Cortázar habla de aquello en Las babas del diablo. Bolaño nos cuenta la historia del Ojo, obsesionado con que su amigo escritor escuche una historia de la India que no sabe nadie, en Putas asesinas. De eso se trata uno de los mejores cuentos de Kipling, The man who would be king, y también The Turn of the Screw de James: conocidos que nos cuentan una historia que alguien les ha relatado. El viejo tema de la tribu alrededor del narrador de cuentos, cuando las historias alimentaban las noches. No estamos tan lejos en el tiempo. Si hacemos el ejercicio mental aún podemos remontarnos unos siglos y ver a un vagabundo haraposo que levanta los brazos mientras empieza un historia que le contaron sus padres. Una que la tradición le adjudica a un solo hombre pero que fue contada en círculos alrededor de fortalezas y en las noches de vigilia y temor de las ciudades sitiadas, una que habla sobre una ciudad llamada Troya.
Un sábado de invierno, en McNally Jackson, allá por ese barrio llamado Soho, nueve mujeres, cuatro hombres y un niño se juntaron para contarse un cuento. No es de noche, no hace frío, Nueva York no está detrás de las murallas esperando la llegada de los piratas o el ataque de los franceses. Sin embargo, en esta versión moderna de la tradición oral –llamada Club de lectura– se repite una historia que un narrador nos ha dejado. Que el autor fuera amigo de Borges importa tanto como que fuera zurdo: nos interesan los diálogos entre personajes, las descripciones de las montañas por donde se ha escondido para no perecer a sus odios internos (que él llama Los donguis) y las reflexiones de quien calcula la demasiada distancia que hay entre él y las mujeres que calientan sus fantasías en las noches frías.
Por las tardes, desde las estaciones del tren se nos recuerda que el día de San Valentín llega la segunda temporada de House of Cards. La televisión pública nos hace saber que nos estamos perdiendo los nuevos capítulos de Downton Abbey y la pantalla del cine nos explica que pronto, en Imax y con lentes oscuros, podremos ver una nueva historia del sorprendente Hombre Araña en tercera dimensión. El mundo está lleno de historias y nosotros queremos escucharlas todas.

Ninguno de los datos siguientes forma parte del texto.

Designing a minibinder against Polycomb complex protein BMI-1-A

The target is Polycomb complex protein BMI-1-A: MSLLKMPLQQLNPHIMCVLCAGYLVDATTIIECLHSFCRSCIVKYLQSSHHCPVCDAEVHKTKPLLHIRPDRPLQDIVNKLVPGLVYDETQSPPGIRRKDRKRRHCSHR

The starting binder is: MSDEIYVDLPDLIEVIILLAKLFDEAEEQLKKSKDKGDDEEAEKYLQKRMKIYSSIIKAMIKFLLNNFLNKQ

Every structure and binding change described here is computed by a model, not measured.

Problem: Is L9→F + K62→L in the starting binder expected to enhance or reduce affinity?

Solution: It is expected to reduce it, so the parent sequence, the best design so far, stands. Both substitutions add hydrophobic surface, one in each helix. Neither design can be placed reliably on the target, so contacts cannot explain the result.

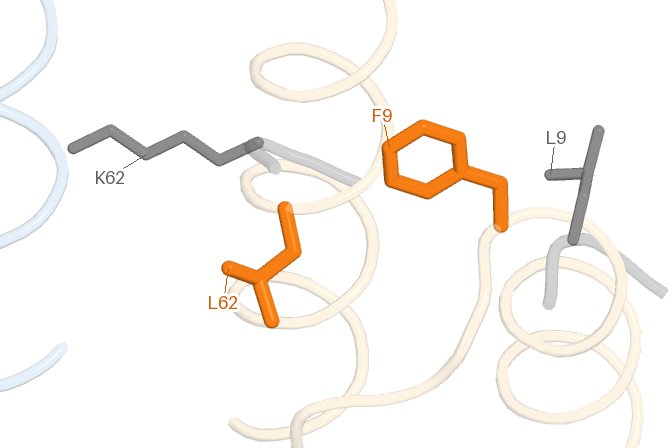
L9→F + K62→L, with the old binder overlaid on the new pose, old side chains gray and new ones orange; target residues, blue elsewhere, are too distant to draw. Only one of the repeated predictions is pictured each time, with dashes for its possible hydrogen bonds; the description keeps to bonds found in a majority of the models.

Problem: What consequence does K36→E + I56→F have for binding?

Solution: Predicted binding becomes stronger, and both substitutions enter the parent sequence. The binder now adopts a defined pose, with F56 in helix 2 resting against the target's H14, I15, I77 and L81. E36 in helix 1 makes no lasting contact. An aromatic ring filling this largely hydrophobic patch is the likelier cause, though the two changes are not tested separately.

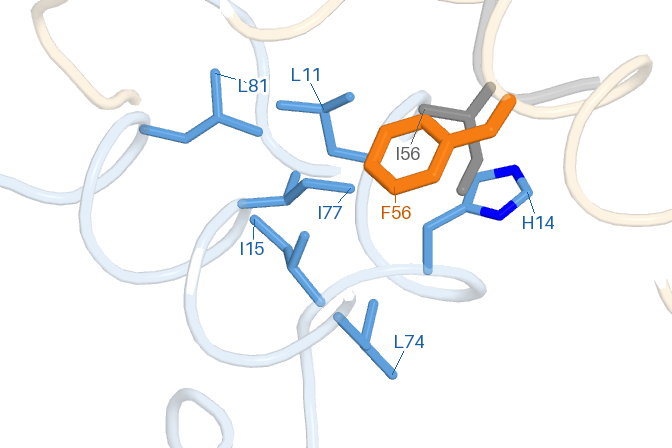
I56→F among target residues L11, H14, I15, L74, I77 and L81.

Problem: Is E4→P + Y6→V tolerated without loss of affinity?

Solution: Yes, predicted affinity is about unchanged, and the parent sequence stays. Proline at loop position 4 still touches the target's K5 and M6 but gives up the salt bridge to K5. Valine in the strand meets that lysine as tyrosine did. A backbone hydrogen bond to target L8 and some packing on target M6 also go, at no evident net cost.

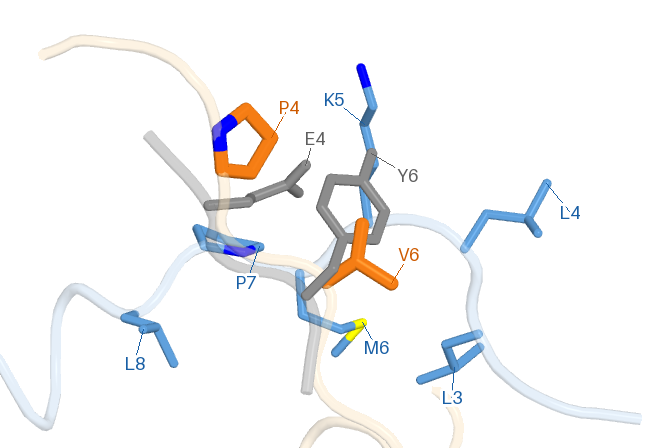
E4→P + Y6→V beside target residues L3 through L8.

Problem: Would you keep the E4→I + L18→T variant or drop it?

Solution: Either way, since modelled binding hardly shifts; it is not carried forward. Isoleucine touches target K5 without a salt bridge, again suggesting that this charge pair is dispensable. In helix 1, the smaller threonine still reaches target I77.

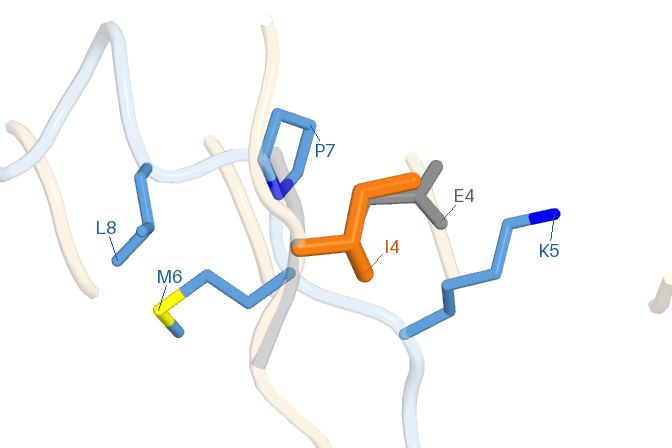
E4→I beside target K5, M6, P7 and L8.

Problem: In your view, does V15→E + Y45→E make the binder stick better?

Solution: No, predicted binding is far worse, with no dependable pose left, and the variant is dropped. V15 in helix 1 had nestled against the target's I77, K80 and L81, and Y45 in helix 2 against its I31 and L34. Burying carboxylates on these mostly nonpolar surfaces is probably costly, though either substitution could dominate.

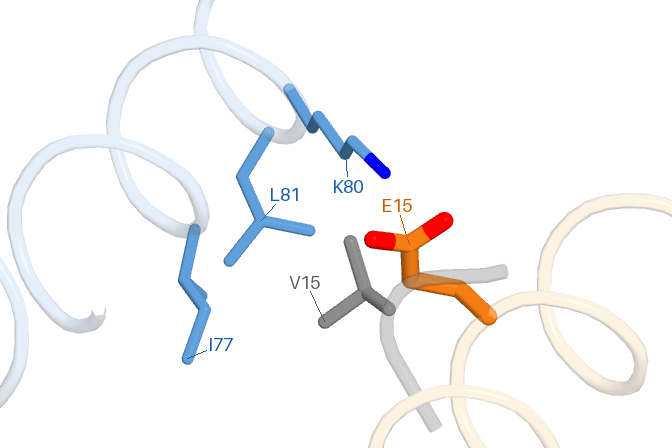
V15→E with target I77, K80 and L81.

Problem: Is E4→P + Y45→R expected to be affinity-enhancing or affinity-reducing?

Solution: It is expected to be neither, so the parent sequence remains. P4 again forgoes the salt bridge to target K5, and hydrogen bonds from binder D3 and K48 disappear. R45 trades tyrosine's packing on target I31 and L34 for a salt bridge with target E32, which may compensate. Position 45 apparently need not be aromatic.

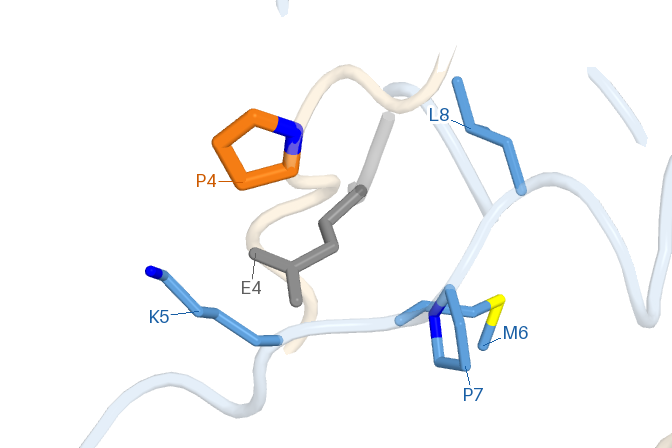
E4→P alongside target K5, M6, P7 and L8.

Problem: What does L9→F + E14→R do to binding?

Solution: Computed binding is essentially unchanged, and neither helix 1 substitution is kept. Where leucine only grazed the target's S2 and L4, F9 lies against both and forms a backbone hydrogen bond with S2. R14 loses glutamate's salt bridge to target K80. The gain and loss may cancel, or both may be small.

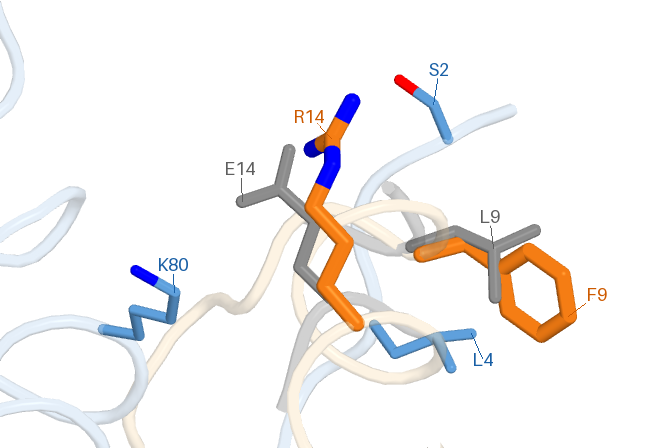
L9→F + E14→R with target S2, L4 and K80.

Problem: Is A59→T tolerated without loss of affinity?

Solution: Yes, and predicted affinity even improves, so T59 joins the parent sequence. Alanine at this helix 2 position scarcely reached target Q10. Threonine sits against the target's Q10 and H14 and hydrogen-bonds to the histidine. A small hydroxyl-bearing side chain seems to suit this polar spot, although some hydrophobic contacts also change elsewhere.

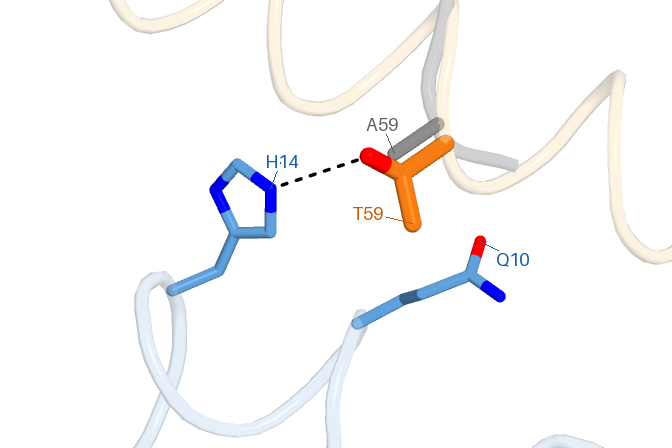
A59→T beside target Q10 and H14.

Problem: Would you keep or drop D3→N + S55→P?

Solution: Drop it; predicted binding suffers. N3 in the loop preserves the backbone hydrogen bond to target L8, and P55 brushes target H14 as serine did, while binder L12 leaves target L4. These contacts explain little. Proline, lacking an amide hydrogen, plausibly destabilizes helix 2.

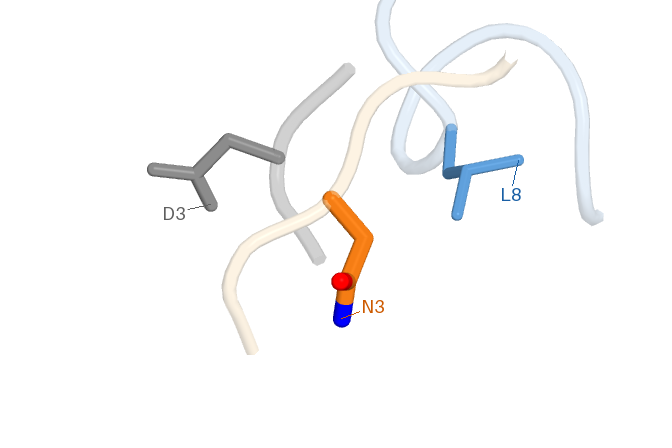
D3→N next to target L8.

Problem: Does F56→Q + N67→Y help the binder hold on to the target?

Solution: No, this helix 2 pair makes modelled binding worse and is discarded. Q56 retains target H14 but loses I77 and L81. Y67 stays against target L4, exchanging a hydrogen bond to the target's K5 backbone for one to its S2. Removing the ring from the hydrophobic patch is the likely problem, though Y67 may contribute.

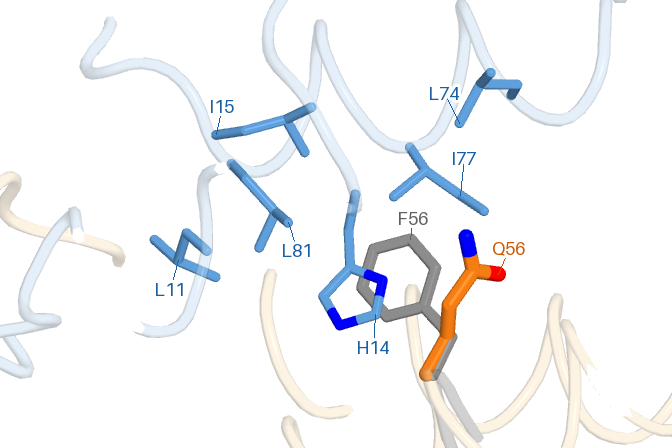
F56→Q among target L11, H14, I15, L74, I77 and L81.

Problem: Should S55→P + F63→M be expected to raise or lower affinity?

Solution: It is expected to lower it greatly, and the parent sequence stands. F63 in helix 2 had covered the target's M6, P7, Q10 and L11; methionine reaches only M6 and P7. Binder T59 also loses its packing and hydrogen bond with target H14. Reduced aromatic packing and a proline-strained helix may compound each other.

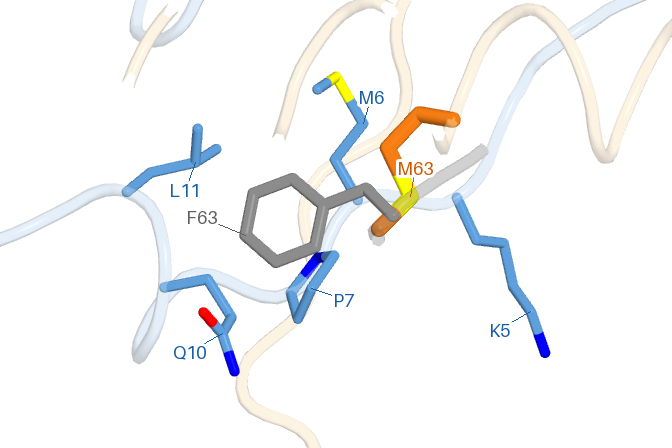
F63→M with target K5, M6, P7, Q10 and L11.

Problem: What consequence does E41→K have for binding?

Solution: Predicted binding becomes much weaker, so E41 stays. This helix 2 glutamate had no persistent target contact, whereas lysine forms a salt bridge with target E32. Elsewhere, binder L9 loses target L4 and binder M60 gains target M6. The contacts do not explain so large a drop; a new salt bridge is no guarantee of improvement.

Aún el menos imaginativo sabe cómo exagerar la importancia de su día a día, o reinterpretar, para sus amigos, la foto de primera plana del New York Post. Borges aprendió muy niño –tal vez de Scheherezade– a falsificar sus sueños para mantenernos en vilo. No sólo eso: convirtió su vida en un cuento y escogió a Bioy, suerte de Boswell, para que nos contara la historia.
Algunas veces me dedico también al mismo cuento. Hay historias (como ésta) que reviso y vuelvo a contar, percatándome que incluso en ellas he creado personajes que narran, que exageran al practicar este vicio hermoso de la humanidad (con variantes de lo mismo en uno y otro cuento) . Reescribo también las crónicas donde sólo quiero que exista la verdad: les coloco y quito adjetivos, elimino adverbios, tal vez con la insana pretensión de que se mantengan frescos, de que no envejezcan, de que puedan ser contados aún cuando yo no esté.